Thought I would share a super simple healthy snack that I eat on a regular basis. Now I know you probably are looking at the ingredients and thinking a Jamba Juice sounds better, but trust me it is scrumptious and filling. Not to mention Brussels Sprouts have great health benefits.
*College Athlete & Dorm Cooking Approved
- 5 Brussels Sprouts
- Deli Turkey or Chicken (I usually use about a palm size amount.)
- ½ Avocado
- Cut ends off Brussels sprouts & then cut in half.
- Place in microwave safe bowl, add 2 tablespoons of water, and microwave for 2 minutes or until soft.
- Shred turkey with hands and place over Brussels sprouts.
- Top with Avocado slices.
- *You can also use broccoli or couliflower instead of Brussels, which ever you prefer is fine.
The high fiber content (over 15% of our RDA) of Brussels sprouts lowers our cholesterol by binding with bile acids that the liver produces from cholesterol for digesting fat.

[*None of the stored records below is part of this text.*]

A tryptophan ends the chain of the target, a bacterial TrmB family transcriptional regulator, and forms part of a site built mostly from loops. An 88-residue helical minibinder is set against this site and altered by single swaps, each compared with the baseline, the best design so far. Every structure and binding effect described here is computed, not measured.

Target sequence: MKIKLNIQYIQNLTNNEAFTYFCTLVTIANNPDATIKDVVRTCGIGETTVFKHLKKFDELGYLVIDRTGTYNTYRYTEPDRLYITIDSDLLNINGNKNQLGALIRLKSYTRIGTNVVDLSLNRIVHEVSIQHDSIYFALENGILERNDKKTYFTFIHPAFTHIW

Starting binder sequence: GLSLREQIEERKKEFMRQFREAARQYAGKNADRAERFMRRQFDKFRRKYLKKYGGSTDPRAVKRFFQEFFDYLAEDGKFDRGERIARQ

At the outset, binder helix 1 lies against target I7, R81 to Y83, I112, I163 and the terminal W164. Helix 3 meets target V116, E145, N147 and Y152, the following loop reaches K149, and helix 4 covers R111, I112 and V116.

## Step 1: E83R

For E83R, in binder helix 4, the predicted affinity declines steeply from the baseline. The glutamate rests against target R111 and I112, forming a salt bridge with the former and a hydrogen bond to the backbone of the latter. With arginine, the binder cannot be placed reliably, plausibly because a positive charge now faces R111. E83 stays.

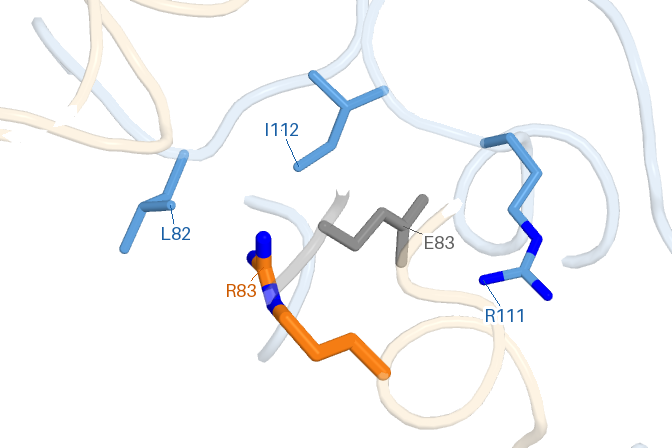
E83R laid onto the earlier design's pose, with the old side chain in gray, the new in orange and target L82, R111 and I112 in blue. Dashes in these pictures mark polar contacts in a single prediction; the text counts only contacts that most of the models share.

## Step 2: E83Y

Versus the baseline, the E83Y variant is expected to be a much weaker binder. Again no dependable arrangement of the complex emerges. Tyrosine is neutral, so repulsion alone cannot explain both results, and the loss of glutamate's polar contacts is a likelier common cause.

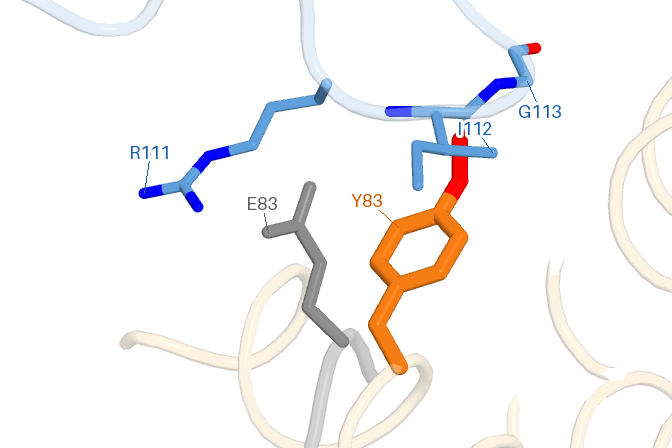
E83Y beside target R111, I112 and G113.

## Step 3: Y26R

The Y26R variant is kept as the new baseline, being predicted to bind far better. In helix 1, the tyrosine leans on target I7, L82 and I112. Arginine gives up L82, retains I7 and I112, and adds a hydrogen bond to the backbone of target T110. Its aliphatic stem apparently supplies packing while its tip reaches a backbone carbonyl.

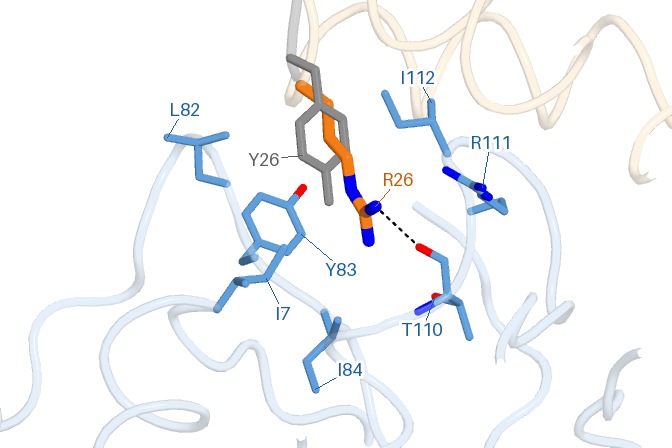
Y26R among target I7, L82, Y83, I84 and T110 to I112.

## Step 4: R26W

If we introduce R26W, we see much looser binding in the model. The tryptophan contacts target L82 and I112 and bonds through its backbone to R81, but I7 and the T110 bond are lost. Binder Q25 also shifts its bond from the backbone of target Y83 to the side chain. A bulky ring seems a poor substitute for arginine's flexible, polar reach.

Recent studies have shown that certain compounds in Brussels sprouts block the activity of sulphotransferase enzymes that can be detrimental to the health and stability of DNA within white blood cells.
A host of antioxidant ingredients are found in Brussels sprouts, including Vitamins C, E, and A, as well as the mineral manganese. Furthermore, flavonoid antioxidants like isorhamnetin, quercitin, and kaempferol also serve well to protect against oxidative stress on the body’s cells.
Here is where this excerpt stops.